Internal Impedance of A Source: 

All electrical energy sources have some internal impedance (or resistance*). Due to this internal impedance the source does not behave ideally. When a voltage source supplies power to a load, its terminal voltage drops. A cell used in a torch has a voltage of 1.5v across its two electrodes when nothing is connected to it. However, when connected to a bulb, its voltage becomes less than 1.5v. Such a reduction in the terminal voltage of cell may be explained as follows.

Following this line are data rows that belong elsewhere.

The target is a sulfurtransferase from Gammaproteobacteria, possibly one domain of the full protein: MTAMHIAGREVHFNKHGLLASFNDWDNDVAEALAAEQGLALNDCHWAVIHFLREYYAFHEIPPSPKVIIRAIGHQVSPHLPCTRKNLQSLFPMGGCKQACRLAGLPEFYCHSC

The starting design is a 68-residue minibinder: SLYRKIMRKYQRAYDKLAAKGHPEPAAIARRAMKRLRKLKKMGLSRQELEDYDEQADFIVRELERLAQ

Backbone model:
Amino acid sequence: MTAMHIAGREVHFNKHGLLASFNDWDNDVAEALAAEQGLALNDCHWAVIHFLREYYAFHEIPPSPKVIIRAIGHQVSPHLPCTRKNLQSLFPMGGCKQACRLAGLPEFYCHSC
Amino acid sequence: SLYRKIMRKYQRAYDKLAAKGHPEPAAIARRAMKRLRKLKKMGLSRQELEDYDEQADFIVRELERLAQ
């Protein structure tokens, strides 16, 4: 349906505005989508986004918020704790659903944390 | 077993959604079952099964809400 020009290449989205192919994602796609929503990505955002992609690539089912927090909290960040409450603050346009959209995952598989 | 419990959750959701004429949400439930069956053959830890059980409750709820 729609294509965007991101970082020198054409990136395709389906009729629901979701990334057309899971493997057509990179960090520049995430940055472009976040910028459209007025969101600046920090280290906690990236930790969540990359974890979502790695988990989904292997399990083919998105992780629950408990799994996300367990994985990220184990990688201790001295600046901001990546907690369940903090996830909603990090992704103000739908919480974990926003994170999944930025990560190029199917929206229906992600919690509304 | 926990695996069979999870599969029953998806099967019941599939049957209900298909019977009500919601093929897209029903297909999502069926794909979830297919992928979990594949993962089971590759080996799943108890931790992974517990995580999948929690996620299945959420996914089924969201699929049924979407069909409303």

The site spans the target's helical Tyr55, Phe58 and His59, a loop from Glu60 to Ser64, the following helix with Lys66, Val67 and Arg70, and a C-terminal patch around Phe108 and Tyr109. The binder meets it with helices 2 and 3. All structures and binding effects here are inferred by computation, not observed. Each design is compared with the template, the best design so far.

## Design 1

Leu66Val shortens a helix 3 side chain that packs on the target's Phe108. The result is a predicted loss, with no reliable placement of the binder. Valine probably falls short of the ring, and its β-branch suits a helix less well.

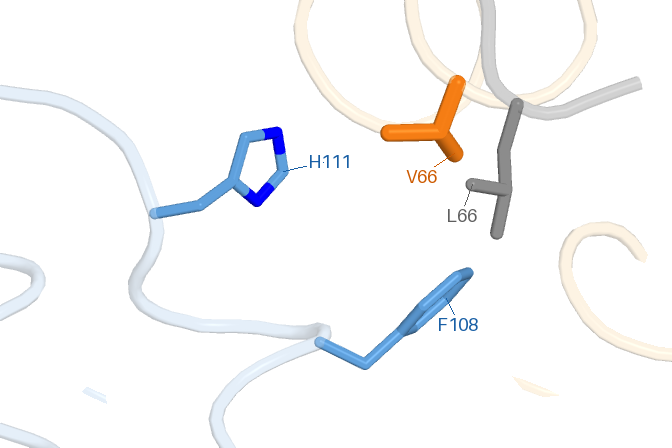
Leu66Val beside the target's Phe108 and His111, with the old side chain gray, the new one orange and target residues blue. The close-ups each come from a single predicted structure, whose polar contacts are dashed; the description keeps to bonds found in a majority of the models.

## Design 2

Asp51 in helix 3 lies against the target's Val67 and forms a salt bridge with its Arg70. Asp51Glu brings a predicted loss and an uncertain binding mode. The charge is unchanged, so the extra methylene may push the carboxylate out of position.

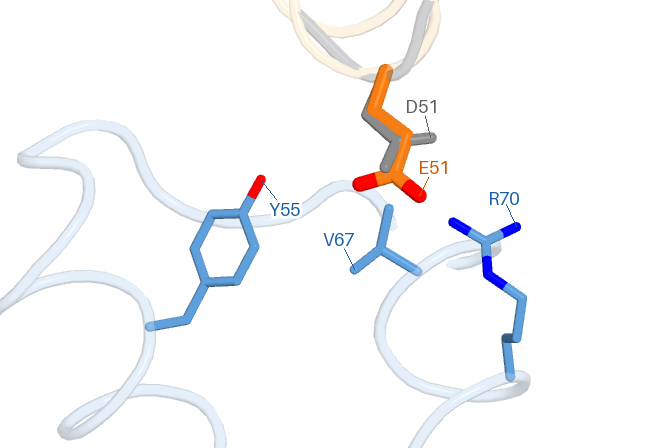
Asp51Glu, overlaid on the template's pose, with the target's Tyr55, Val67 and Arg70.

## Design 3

Following figure shows that a 1.5v cell is connected to a bulb. When we say “cell of 1.5v”, we mean a cell whose open circuit voltage is 1.5v. In the equivalent circuit diagram(following in image). the bulb is replaced by a load resistor R_L  (of say, 0.9Ω), and the cell is replaced by a constant voltage source of 1.5V in series with the internal resistance R_s (of say, 0.1Ω). The total resistance in the circuit is now 0.1 +0.9 = 1.0Ω. Since the net voltage that sends current into the circuit is 1.5v, the current in the circuit is

                                        I = (V/R) = (1.5/1.0) = 1.5A

 

The terminal voltage (the voltage across the terminals AB of the cell is the same as the voltage across the load resistor R_L. Therefore,

 

                                    V_AB = I * R_L = 1.5*0.9 = 1.35V 

The voltage that drops because of the internal resistance is

 

= 1.5 - 1.35 = 0.15V

 

Note that, if the internal resistance (impedance) of the cell were smaller (compared to the load resistance), the voltage drop would also have been smaller than 0.15v.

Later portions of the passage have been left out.